Property consultancy Knight Frank has had a record year, reporting pretax profits of £162m.
The firm, which has an office in Sheffield, also reported £443m turnover for the year to 31 March 2015.
Knight Frank’s commercial property offices in Sheffield and Leeds had their most successful year ever.
The Sheffield office agency team was involved in 68.6 per cent of office deals by floor area in the city and was appointed to market the 80,000 sq ft 3 St Paul’s Place – the only grade A office building the city.
Other key transactions included 80,000 sq ft at Milton House, the largest office sale in Sheffield of 2014; 40,000 sq ft at North Bank in Blonk Street to XLN and Instant Offices and 21,000 sq ft at The Straddle at Victoria Keys let to Servelec.
Key industrial acquisitions and transactions in the year included a lease regear for 100,000 sq ft for ROM in Sheffield; the 110,000 sq ft letting of Manton 110 in Worksop; 60,000 sq ft to Approved Food in Sheffield and 60,000 sq ft to Symphony in South Yorkshire.
Alistair Elliott, group chairman and senior partner of Knight Frank said: “I am pleased to report another strong set of results for our latest financial year.
“We have achieved a 19% increase in profit, whilst continuing to invest significantly in recruitment and expanding our global platform.
“Our priority for the year ahead is to continue to develop our key services in the principal cities of the world.
“The benefits of a balanced business are, I believe, being delivered. At a time when activity in commercial occupier markets is increasing in many cities around the world, we see the return of rental growth drawing more investor interest.

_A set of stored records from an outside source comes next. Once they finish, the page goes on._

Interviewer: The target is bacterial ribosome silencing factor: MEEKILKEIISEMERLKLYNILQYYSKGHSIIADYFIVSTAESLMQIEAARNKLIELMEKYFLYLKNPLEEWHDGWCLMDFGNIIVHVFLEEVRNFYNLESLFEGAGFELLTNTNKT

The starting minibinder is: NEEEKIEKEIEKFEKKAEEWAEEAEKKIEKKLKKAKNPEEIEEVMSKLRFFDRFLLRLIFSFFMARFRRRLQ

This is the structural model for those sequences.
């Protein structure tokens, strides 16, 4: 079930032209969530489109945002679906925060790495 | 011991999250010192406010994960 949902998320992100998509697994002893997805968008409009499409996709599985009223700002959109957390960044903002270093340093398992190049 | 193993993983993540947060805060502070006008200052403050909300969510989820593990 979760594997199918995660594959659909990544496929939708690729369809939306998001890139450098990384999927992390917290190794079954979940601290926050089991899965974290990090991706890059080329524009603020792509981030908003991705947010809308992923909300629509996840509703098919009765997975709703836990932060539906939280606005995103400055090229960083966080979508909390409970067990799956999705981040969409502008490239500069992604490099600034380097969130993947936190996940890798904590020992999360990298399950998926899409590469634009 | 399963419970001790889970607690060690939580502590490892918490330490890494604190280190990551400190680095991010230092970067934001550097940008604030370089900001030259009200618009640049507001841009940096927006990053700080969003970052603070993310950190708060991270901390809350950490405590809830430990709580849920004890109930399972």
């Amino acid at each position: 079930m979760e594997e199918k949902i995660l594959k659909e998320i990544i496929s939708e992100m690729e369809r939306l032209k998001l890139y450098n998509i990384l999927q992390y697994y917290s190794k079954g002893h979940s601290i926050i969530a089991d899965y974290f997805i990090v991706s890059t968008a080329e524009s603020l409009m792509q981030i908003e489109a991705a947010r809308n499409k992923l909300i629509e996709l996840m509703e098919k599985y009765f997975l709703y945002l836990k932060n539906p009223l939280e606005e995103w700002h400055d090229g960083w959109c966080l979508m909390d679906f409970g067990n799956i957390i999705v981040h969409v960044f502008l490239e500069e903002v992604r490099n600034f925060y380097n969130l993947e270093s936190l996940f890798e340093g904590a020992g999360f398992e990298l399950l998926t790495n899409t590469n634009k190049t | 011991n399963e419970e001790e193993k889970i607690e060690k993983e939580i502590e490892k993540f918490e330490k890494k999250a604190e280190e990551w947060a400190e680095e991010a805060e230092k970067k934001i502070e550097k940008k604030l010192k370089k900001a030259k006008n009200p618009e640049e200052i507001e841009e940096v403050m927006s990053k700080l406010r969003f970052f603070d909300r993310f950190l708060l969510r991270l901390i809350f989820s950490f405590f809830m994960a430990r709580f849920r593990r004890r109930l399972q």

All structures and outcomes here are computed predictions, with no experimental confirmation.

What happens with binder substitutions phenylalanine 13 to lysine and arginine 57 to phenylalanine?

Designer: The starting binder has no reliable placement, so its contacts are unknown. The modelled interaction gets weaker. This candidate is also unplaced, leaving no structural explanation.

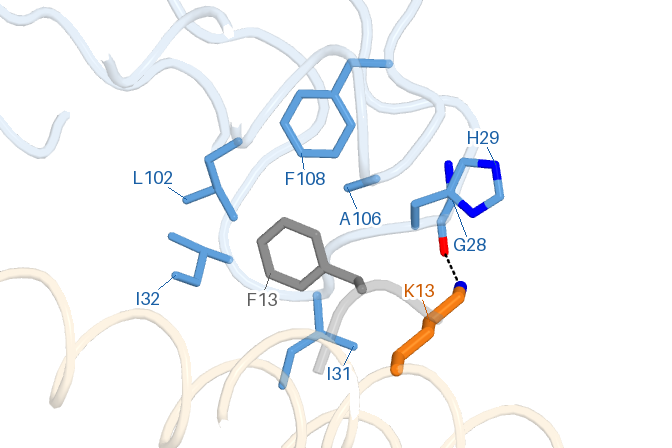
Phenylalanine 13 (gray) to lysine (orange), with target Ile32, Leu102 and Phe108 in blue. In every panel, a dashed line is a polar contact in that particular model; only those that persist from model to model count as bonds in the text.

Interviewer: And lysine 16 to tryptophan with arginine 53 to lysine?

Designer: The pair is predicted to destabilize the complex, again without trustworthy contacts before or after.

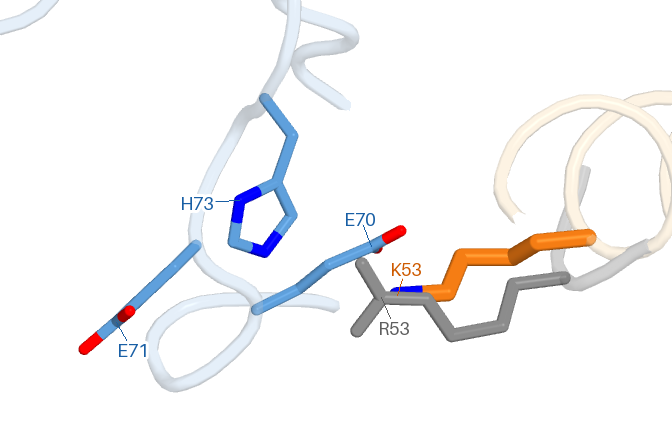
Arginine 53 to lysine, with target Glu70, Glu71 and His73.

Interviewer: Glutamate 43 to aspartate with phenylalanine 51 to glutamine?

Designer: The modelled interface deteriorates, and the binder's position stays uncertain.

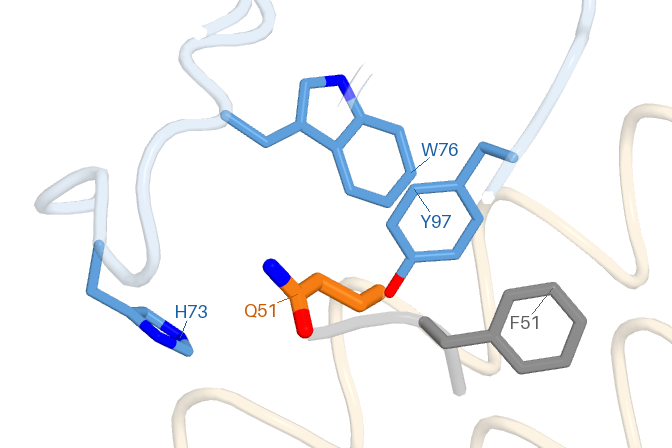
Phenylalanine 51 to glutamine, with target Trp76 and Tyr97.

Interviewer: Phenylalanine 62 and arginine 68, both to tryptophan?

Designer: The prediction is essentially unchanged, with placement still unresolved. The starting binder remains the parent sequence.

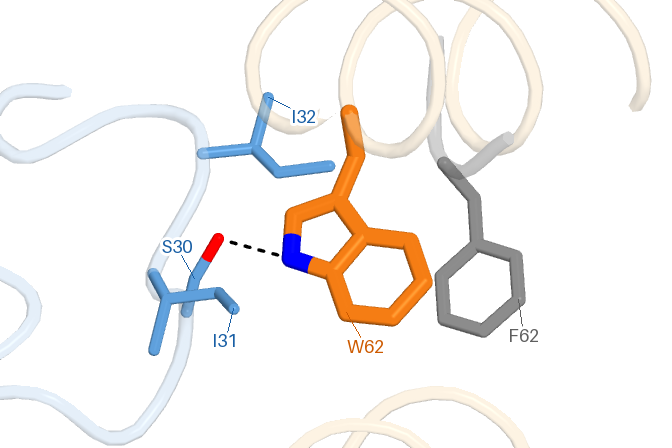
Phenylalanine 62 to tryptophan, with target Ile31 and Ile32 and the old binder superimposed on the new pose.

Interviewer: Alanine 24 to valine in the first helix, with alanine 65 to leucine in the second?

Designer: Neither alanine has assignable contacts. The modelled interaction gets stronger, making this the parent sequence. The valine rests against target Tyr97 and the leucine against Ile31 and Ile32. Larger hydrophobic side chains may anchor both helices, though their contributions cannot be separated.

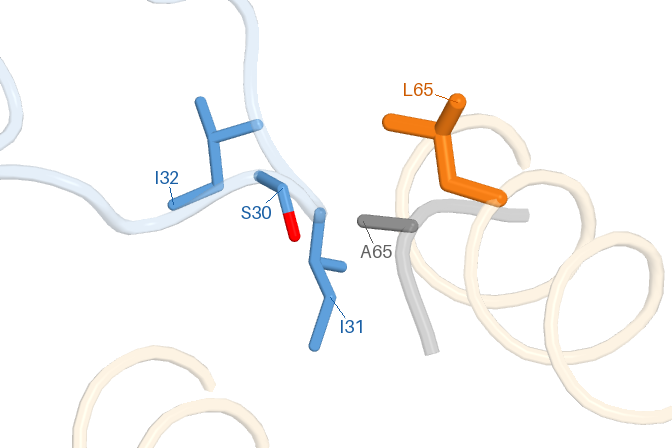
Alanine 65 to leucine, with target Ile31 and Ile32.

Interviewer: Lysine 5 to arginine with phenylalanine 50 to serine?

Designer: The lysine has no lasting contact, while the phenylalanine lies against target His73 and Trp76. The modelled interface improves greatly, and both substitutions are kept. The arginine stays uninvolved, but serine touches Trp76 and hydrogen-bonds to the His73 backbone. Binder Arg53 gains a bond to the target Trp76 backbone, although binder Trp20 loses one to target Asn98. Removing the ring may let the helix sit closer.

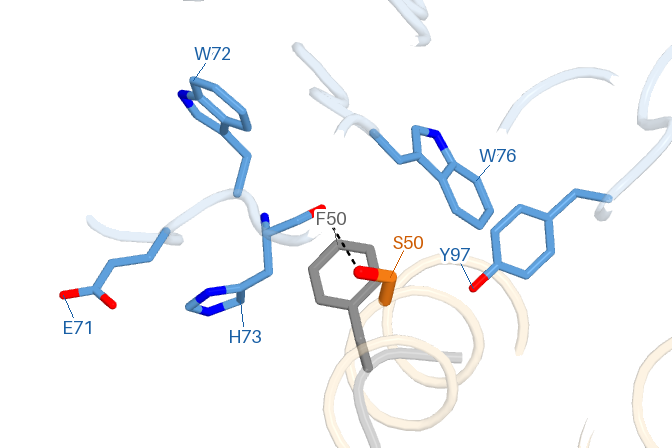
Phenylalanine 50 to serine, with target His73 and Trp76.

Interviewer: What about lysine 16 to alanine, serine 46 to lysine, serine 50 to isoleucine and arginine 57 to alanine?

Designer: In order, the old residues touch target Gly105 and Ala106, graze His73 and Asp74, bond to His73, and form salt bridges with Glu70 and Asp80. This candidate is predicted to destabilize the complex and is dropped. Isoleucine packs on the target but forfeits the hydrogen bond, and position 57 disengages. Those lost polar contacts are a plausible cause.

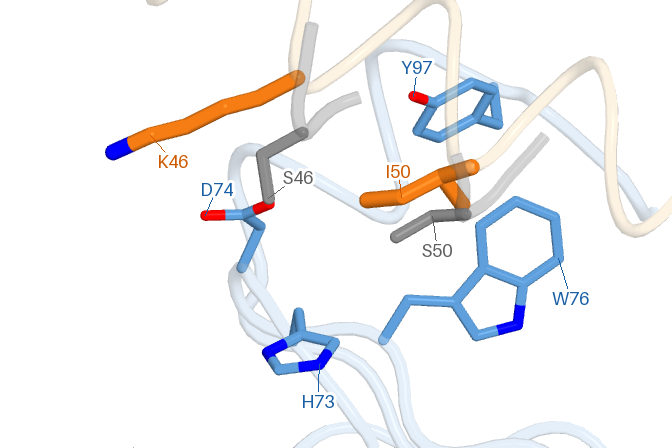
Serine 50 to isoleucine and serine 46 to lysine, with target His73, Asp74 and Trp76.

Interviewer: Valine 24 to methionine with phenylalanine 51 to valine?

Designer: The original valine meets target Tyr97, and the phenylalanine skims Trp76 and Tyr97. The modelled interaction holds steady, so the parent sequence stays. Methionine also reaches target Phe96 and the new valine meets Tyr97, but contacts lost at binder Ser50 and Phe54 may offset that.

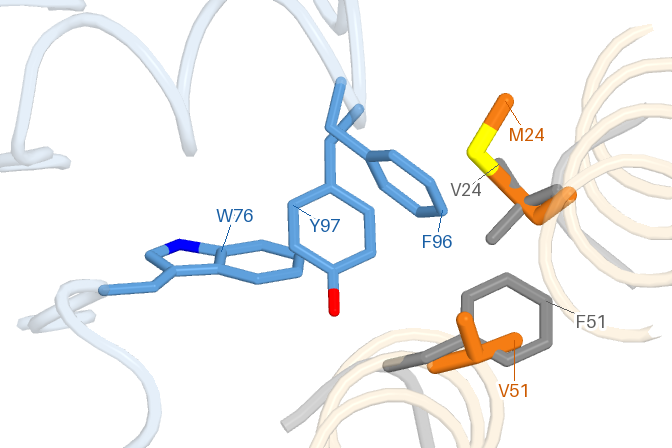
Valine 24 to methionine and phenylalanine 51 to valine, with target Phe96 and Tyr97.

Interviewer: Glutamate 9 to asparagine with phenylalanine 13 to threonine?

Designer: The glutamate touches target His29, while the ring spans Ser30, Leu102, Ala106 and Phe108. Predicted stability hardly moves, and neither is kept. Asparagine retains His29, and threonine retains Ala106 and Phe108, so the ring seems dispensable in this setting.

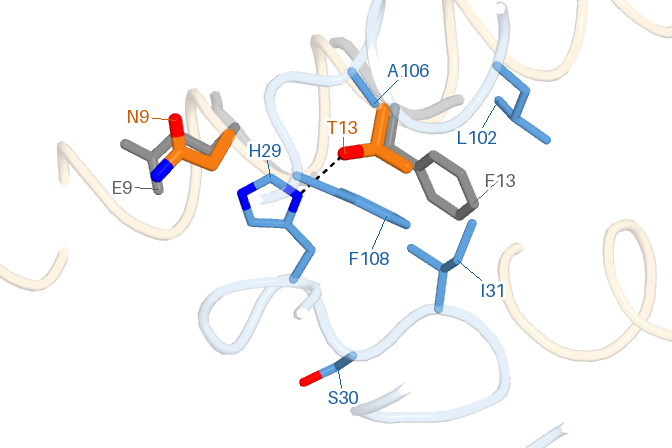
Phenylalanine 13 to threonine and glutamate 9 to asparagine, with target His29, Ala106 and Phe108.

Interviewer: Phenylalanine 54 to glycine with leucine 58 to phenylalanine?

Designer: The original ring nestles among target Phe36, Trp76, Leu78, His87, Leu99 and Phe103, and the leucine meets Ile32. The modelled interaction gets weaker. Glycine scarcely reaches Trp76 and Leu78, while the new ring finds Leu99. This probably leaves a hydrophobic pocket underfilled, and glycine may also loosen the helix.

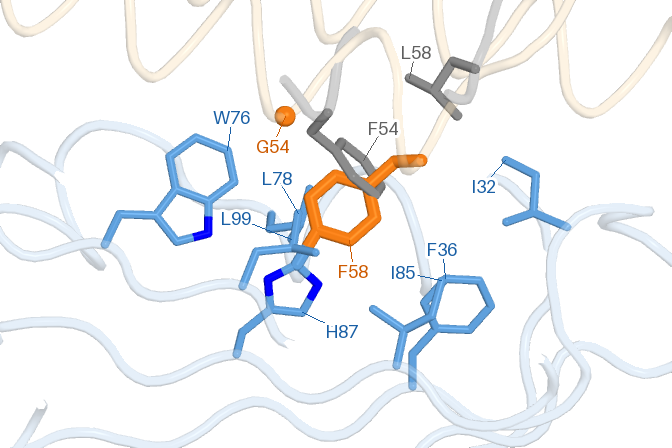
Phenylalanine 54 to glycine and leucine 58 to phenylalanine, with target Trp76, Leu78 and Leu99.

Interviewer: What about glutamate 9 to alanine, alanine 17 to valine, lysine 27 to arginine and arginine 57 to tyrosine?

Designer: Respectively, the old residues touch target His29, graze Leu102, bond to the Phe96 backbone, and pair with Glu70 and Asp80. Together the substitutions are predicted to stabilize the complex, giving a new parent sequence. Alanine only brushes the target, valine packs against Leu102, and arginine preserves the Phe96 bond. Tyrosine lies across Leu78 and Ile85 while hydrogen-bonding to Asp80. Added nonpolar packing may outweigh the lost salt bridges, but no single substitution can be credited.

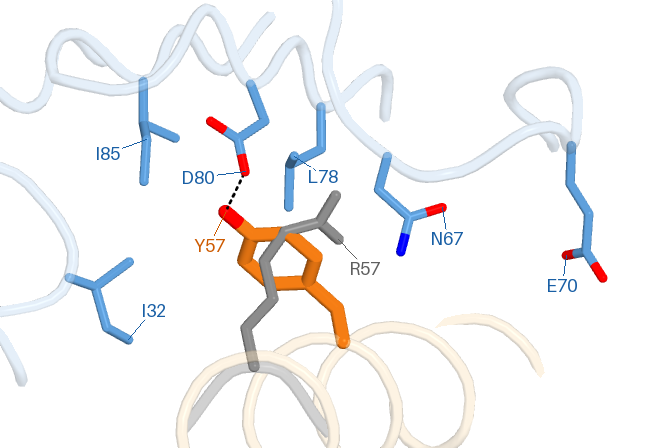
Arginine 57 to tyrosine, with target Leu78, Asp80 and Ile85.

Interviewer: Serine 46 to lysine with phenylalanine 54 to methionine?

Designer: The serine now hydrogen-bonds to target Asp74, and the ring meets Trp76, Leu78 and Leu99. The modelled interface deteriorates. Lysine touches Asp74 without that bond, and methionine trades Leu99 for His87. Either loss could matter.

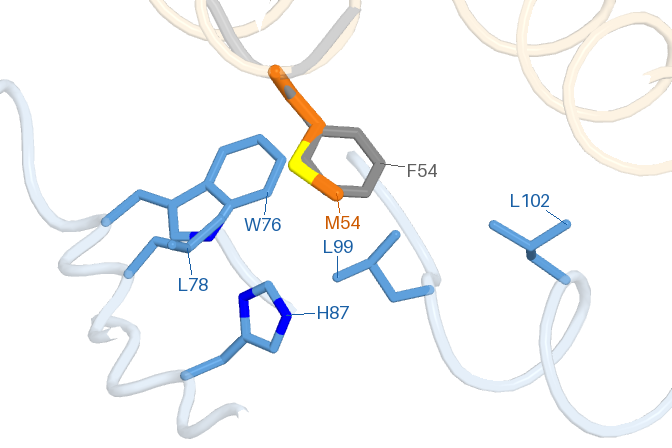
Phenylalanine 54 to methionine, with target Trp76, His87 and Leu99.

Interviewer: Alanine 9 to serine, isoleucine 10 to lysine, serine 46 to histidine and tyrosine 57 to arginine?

“The specialist property sectors (including hotels, student property, healthcare, residential capital markets and automotive) are becoming a more central part of investors’ portfolios and solid returns over turbulent periods have increased their appeal.
“In the UK, commercial real estate activity has increased and there is now significant life in the sector. Our 10 commercial offices across the UK have had their best year ever.
“The residential market is more mixed, with the prime sector still absorbing the changes to stamp duty made last December, especially in central London.
“That said, the market continues to be underpinned by a combination of undersupply of housing, the improving economy and the low interest rate environment.”